To find (\lim_{x \to 1^+} \frac{\sqrt{x} - 1}{x - 1}), you can apply L'Hôpital's Rule or rewrite the expression to eliminate the indeterminate form.

Using L'Hôpital's Rule, differentiate the numerator and the denominator separately:

(f(x) = \sqrt{x} - 1)

(g(x) = x - 1)

Then apply L'Hôpital's Rule:

(\lim_{x \to 1^+} \frac{f(x)}{g(x)} = \lim_{x \to 1^+} \frac{f'(x)}{g'(x)})
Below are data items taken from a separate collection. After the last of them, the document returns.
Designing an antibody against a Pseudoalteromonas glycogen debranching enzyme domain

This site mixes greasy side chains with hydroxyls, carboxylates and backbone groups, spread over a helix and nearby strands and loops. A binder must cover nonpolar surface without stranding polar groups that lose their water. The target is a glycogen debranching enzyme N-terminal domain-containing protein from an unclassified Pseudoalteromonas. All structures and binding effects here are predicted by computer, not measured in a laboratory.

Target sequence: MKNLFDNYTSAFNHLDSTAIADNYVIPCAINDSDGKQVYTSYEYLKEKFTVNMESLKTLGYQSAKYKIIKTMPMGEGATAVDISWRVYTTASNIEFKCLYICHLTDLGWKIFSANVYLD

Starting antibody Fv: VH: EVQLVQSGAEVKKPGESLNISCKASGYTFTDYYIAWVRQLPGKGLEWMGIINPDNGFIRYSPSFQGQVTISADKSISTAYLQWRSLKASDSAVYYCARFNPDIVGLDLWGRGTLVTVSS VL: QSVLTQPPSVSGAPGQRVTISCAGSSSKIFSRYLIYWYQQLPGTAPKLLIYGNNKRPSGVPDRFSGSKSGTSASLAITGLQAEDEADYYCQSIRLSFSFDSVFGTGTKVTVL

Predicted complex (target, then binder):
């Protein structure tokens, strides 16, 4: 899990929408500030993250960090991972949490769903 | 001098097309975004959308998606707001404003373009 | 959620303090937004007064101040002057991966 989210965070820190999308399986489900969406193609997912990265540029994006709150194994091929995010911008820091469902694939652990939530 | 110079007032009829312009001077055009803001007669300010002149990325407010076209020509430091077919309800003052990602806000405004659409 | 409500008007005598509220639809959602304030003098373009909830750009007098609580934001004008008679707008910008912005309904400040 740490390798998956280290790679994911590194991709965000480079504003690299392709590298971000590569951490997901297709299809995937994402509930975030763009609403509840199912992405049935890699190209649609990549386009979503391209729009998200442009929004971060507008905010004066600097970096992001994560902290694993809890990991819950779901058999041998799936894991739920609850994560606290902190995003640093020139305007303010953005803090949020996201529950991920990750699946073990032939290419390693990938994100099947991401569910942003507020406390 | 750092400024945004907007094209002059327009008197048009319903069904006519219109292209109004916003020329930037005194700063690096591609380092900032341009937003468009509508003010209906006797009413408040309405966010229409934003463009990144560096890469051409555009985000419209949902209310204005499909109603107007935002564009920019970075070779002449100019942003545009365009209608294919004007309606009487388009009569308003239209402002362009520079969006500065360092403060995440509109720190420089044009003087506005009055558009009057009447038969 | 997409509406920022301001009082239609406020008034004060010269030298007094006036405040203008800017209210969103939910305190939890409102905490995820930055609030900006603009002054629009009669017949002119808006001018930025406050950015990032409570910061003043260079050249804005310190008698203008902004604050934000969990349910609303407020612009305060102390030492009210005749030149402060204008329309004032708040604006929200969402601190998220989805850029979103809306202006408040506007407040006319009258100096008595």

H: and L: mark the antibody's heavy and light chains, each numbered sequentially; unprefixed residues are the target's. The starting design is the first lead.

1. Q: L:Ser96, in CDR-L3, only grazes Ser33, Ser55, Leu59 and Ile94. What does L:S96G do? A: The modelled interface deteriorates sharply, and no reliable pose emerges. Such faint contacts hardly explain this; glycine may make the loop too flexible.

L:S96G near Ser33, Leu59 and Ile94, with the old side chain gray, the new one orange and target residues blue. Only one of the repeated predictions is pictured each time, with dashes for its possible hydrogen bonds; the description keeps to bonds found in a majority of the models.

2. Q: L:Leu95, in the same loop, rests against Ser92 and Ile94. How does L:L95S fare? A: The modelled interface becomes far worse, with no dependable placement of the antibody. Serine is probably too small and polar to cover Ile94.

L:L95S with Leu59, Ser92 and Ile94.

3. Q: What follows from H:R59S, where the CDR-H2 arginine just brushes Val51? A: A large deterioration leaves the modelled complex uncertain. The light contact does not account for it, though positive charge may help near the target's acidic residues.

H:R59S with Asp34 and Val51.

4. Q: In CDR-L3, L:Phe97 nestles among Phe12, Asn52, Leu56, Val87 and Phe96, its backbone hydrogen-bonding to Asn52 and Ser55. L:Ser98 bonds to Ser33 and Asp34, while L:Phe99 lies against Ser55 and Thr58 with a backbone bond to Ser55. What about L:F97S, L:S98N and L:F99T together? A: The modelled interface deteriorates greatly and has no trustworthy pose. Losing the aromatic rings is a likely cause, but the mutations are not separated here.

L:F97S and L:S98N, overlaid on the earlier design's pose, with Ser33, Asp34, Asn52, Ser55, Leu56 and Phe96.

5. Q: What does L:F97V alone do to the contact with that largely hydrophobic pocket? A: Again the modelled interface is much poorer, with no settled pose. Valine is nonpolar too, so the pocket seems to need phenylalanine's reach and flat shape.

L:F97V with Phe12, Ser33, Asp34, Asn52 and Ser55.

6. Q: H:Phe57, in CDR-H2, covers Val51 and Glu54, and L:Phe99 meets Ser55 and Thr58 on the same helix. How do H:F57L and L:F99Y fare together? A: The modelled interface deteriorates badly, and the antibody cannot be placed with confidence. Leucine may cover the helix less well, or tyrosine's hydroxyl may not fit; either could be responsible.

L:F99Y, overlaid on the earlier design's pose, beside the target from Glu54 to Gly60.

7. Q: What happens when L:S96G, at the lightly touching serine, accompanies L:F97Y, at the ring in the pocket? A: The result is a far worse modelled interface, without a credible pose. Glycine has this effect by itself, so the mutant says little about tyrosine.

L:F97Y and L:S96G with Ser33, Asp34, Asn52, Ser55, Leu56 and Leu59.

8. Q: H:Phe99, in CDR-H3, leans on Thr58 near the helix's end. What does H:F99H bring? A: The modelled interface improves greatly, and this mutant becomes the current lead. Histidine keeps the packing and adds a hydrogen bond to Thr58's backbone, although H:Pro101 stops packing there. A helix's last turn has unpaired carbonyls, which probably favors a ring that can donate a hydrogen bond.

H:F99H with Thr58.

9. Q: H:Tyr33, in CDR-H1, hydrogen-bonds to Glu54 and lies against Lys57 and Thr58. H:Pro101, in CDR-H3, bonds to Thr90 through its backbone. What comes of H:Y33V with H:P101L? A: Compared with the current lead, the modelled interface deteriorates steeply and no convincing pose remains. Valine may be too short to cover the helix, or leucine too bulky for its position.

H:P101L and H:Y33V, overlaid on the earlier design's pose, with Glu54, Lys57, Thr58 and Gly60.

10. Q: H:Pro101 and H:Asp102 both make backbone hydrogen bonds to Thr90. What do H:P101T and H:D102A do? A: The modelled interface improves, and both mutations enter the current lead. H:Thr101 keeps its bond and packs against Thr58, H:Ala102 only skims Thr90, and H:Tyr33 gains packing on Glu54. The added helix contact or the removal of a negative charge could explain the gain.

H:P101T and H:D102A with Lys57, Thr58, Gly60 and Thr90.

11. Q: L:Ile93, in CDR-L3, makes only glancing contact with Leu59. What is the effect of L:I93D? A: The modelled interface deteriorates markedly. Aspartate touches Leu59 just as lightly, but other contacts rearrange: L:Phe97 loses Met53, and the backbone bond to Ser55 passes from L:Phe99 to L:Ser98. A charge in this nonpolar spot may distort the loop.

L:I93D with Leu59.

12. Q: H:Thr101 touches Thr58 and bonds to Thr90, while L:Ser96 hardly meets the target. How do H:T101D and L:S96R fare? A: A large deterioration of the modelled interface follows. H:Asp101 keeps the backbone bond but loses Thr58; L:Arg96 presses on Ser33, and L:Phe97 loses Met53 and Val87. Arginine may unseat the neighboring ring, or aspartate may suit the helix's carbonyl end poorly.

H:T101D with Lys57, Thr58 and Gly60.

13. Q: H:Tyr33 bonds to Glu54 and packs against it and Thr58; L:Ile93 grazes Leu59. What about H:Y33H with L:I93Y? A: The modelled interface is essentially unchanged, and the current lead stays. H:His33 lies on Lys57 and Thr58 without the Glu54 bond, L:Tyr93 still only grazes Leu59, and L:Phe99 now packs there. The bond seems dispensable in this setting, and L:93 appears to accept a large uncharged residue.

(\lim_{x \to 1^+} \frac{\frac{1}{2\sqrt{x}}}{1} = \frac{1}{2})

Alternatively, you can rewrite the expression:

(\frac{\sqrt{x} - 1}{x - 1} = \frac{(\sqrt{x} - 1)(\sqrt{x} + 1)}{(x - 1)(\sqrt{x} + 1)} = \frac{x - 1}{(x - 1)(\sqrt{x} + 1)} = \frac{1}{\sqrt{x} + 1})

Taking the limit as (x) approaches (1) from the positive side:

(\lim_{x \to 1^+} \frac{1}{\sqrt{x} + 1} = \frac{1}{\sqrt{1} + 1} = \frac{1}{2})